I, a representative of Uttarbanga Sambad then, was with you on your Shibpur journey. You were the second-in-command in Indira's Cabinet. Yet, you took your time to listen to every single question of this insignificant reporter and answered all of them. Despite being a Central minister, you knew the nitty-gritty of all districts. You knew what was happening and where.
I remember your fondness for the pipe. The gravity in your personality dwarfed everything else around you. At the Cooch Behar Circuit House that night, some of us, a little scared, asked you for a photograph with you. You kept even that undue demand of ours!
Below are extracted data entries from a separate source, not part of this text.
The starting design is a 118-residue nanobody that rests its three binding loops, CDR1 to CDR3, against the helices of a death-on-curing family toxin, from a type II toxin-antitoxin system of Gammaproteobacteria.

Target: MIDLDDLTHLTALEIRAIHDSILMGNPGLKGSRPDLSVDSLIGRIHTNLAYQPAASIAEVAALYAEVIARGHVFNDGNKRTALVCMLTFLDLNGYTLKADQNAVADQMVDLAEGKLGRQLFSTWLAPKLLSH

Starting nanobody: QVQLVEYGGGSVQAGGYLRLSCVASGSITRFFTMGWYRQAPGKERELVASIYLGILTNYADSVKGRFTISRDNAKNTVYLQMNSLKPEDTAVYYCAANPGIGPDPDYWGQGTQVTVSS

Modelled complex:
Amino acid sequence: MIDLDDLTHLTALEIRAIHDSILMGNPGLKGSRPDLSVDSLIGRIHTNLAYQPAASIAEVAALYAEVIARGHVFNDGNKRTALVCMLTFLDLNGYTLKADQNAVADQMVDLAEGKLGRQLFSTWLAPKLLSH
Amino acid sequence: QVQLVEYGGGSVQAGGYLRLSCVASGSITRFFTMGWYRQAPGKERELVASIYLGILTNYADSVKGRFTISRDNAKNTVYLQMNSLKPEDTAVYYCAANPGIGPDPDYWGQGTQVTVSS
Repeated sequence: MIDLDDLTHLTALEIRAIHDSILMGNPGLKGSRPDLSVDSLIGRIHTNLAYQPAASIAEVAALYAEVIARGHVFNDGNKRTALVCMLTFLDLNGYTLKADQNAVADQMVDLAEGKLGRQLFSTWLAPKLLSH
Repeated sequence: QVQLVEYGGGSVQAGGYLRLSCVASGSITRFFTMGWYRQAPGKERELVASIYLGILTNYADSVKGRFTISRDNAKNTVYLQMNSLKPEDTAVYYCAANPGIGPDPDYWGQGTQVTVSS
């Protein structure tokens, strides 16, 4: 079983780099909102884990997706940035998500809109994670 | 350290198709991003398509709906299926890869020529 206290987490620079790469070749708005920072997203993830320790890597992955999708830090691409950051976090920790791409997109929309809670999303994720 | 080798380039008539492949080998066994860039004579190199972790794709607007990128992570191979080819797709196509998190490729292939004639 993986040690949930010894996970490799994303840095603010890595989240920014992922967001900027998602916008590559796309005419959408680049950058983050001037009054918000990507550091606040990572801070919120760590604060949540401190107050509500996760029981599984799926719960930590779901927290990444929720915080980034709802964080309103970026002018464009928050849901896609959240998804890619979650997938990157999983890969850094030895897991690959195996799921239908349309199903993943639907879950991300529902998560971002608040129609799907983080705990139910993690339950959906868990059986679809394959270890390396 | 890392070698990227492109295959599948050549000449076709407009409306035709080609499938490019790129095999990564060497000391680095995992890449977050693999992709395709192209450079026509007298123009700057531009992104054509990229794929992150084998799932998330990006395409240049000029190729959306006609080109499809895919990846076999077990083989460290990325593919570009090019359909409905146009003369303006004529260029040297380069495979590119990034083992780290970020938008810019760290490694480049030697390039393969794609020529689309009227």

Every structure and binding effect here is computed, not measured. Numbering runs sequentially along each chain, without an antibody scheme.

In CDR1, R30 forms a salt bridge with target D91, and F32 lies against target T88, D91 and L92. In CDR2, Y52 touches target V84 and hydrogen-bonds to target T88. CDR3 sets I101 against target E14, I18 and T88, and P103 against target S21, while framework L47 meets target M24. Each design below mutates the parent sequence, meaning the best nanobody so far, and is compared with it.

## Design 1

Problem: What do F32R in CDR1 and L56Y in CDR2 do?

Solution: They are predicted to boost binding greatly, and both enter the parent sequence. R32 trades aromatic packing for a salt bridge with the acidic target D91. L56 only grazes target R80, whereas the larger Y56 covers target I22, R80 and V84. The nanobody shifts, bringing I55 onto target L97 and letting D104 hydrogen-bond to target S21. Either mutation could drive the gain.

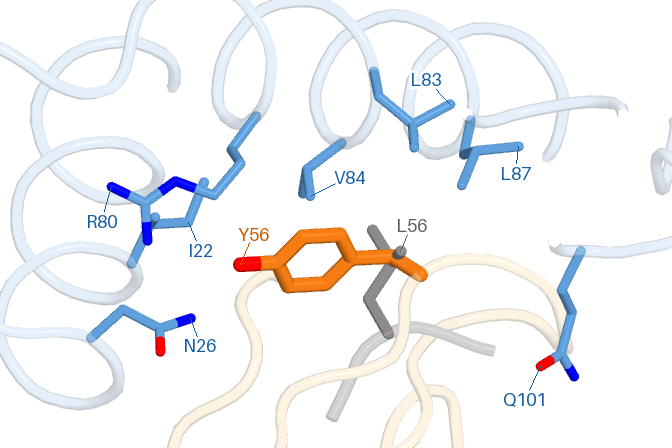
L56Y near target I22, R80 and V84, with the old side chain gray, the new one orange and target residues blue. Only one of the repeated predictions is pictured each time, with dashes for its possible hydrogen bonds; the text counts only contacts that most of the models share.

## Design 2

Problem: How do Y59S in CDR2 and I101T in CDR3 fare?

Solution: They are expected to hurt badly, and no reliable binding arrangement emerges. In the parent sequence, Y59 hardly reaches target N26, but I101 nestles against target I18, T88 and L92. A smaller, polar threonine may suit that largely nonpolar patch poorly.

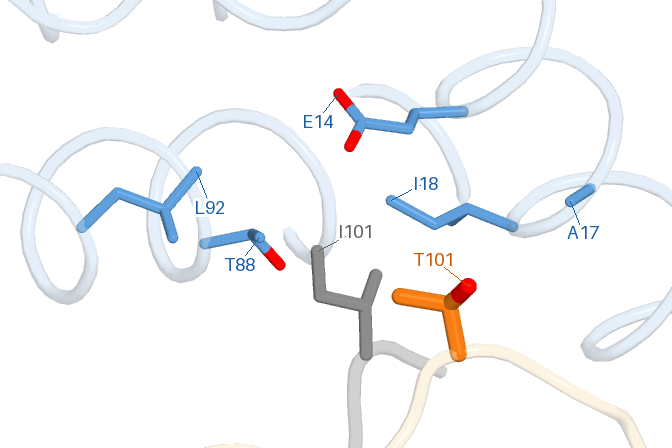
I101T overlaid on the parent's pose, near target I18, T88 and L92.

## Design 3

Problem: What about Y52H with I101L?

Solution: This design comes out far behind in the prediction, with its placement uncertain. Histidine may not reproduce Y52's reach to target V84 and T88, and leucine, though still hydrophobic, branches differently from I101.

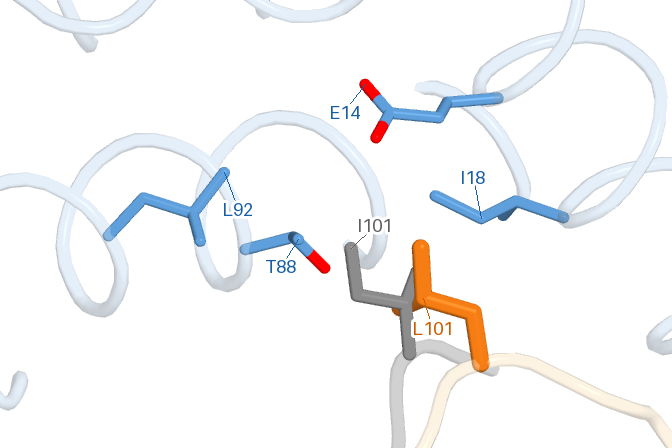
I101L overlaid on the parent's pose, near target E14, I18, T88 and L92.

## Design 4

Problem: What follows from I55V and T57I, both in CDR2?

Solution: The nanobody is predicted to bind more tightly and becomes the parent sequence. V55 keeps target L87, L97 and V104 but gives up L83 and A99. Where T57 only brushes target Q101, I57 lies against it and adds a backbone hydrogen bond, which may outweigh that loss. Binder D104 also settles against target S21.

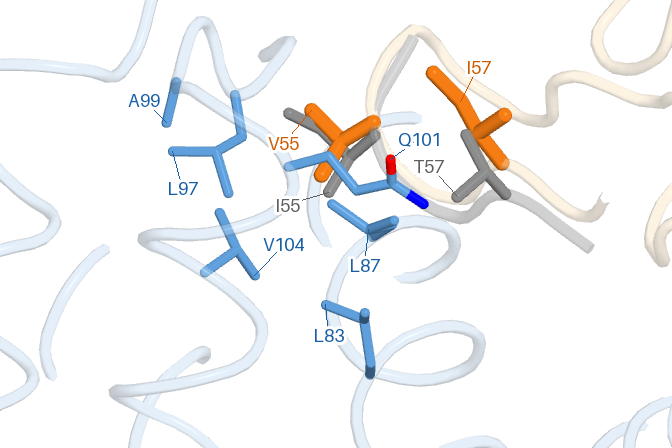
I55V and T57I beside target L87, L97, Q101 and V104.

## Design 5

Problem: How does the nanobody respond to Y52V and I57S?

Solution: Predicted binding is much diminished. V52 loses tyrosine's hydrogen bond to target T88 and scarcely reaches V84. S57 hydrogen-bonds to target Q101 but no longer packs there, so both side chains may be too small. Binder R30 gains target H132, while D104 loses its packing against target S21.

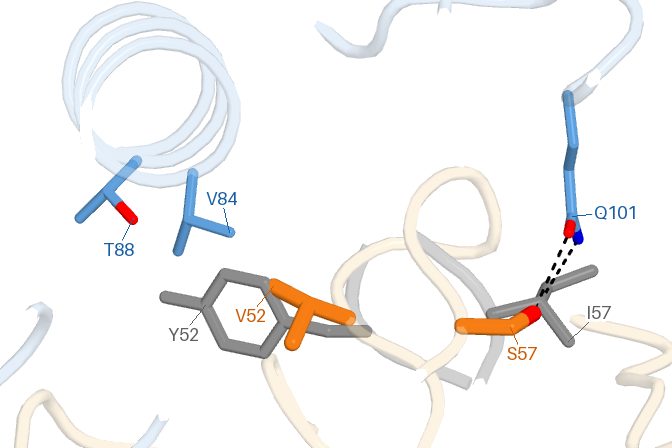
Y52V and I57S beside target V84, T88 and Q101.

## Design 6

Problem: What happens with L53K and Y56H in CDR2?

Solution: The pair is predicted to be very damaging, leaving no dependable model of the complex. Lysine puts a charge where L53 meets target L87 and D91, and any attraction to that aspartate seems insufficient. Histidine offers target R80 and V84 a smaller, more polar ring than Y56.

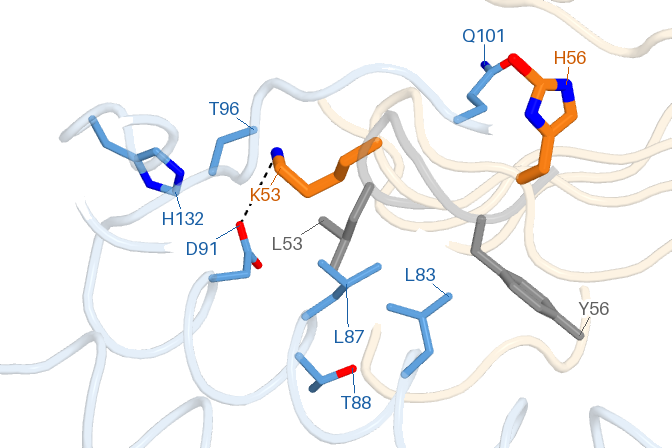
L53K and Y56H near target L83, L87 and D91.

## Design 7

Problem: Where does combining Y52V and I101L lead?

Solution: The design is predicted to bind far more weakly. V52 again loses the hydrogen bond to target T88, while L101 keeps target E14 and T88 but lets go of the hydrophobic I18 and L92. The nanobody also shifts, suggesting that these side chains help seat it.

Pranab Mukherjee’s fondness for the pipe was well-known. (File photo: Pramod Pushkarna/ India Today)
That October marked the death of Indira. Rajiv Gandhi ascended the Prime Minister's seat. You then left the Congress and formed the Rashtriya Samajwadi Congress. During those years, I met you again at a public rally in Cooch Behar's Shahid Bagh. You looked quite lonely, a little forlorn on that day.
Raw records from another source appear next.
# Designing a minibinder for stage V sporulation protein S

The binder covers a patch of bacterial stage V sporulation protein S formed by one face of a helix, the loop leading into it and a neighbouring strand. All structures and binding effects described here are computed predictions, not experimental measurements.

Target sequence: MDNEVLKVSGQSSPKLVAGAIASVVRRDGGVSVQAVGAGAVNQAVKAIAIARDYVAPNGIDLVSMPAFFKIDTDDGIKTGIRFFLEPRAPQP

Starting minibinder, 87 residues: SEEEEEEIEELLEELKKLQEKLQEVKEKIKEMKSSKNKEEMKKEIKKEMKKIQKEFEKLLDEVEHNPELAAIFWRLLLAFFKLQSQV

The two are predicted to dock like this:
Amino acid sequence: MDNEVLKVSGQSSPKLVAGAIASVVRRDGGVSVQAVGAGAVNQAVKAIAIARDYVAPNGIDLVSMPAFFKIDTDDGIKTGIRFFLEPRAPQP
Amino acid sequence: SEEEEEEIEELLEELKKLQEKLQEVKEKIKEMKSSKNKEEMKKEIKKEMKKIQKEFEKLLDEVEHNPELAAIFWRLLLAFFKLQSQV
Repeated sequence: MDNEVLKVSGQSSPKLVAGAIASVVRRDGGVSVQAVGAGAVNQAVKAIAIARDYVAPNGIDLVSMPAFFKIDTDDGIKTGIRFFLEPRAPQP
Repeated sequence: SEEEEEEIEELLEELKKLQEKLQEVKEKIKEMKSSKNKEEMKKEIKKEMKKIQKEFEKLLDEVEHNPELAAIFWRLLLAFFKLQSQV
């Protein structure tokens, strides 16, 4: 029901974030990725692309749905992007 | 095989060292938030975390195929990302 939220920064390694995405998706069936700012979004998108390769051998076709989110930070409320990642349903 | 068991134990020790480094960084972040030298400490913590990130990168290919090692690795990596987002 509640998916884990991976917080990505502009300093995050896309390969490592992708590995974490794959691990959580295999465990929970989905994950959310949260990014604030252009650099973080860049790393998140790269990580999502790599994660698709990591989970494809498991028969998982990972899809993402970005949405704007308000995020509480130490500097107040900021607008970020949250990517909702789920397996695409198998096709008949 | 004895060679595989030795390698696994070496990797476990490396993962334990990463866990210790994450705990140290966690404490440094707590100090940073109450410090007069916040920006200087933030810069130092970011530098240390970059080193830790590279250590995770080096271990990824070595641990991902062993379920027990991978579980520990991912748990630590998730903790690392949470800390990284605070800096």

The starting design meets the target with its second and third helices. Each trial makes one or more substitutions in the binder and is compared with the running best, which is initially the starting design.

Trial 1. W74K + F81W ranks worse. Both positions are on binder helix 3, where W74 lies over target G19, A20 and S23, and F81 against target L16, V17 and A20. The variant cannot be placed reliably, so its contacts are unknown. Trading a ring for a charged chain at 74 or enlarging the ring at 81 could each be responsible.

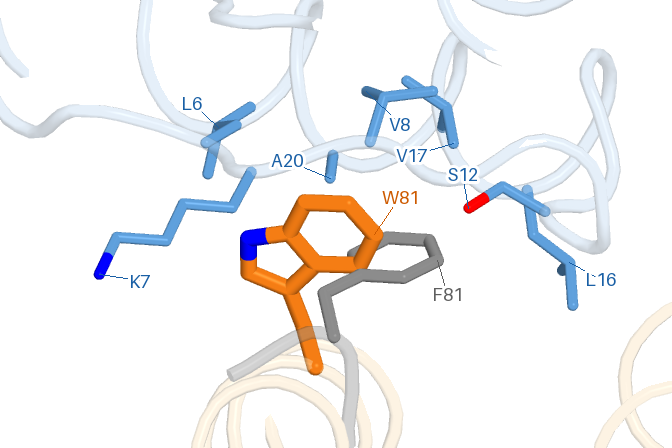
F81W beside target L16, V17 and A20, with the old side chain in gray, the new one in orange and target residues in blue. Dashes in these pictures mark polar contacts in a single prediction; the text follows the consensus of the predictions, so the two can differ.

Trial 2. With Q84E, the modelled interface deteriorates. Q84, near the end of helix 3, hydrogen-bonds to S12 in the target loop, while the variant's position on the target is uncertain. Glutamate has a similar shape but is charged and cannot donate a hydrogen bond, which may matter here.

As a Congress leader and Cabinet minister, you came to Cooch Behar several times. Several times, I have had the opportunity to see you up close and interact with you.
Many years after that Shahid Bagh rally, I met you again. It was December 12, 2000. A strange deja vu marked this visit of yours to Bararangrash in Cooch Behar. CPI (M) cadres had killed several Congress workers, yet again. It was the reign of the Left. Wherever there were incidents of atrocities on Congress workers - and there were many - you rushed to be by their side. In their weakest moments; in the moments they needed someone. In that elephantine memory of yours, you tucked away the names of even the lowest of Congress workers of this district.
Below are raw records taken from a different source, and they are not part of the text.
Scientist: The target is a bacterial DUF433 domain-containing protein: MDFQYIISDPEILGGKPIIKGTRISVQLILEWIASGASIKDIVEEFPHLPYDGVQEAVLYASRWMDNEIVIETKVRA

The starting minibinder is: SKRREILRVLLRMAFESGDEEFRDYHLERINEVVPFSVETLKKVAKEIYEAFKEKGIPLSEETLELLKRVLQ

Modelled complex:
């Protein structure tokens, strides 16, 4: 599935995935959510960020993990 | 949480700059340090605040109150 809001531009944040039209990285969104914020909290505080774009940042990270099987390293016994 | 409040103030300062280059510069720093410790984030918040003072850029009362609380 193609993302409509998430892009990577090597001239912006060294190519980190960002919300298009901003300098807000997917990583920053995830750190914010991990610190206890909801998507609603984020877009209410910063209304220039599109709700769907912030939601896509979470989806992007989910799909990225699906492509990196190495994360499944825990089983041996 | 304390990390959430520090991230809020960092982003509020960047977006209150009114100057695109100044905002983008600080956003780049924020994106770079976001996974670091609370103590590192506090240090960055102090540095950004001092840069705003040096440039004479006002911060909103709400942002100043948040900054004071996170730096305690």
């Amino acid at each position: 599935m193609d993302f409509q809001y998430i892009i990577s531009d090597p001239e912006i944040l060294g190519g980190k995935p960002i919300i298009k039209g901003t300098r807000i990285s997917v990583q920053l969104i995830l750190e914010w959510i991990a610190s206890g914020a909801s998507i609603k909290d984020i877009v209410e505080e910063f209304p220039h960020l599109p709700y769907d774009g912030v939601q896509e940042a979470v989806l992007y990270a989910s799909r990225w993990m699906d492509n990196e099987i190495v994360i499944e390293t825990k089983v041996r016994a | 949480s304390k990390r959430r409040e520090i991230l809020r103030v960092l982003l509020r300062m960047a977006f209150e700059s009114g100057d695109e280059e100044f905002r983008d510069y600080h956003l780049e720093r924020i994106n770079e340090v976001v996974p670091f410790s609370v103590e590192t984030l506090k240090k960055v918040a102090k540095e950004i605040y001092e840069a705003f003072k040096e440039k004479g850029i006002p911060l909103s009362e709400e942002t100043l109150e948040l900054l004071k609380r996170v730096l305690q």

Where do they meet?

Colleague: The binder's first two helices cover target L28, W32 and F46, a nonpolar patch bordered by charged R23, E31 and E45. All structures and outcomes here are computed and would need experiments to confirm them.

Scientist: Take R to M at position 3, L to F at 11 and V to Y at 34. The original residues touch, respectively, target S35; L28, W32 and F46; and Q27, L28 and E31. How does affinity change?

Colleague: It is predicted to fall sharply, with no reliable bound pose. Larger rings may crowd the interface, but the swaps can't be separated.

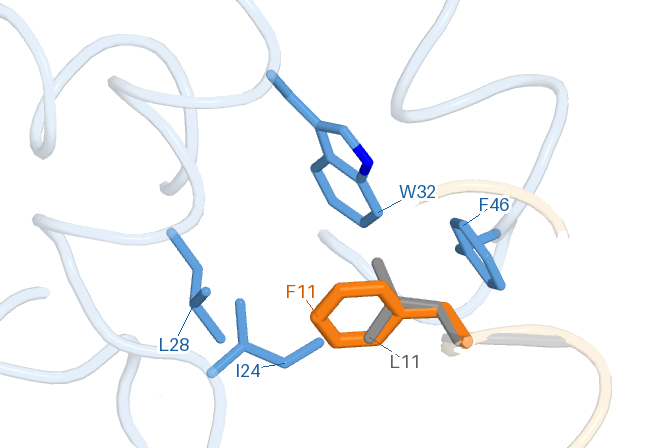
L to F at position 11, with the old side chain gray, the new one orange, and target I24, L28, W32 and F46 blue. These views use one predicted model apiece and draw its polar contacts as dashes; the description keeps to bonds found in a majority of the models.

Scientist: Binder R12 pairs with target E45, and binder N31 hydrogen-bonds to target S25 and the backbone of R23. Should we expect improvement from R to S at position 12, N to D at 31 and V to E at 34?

From a tiny village called Mirati in Birbhum, you rose to the highest position in the country. On your own capability; on your own. (File photo: PTI)
I covered your election rallies many a time.
From a tiny village called Mirati in Birbhum, you rose to the highest position in the country. On your own capability; on your own. The star who shone bright, and made Bengal shine bright in Indian politics, has left today. Be well on the other side. Goodbye, Pranab da.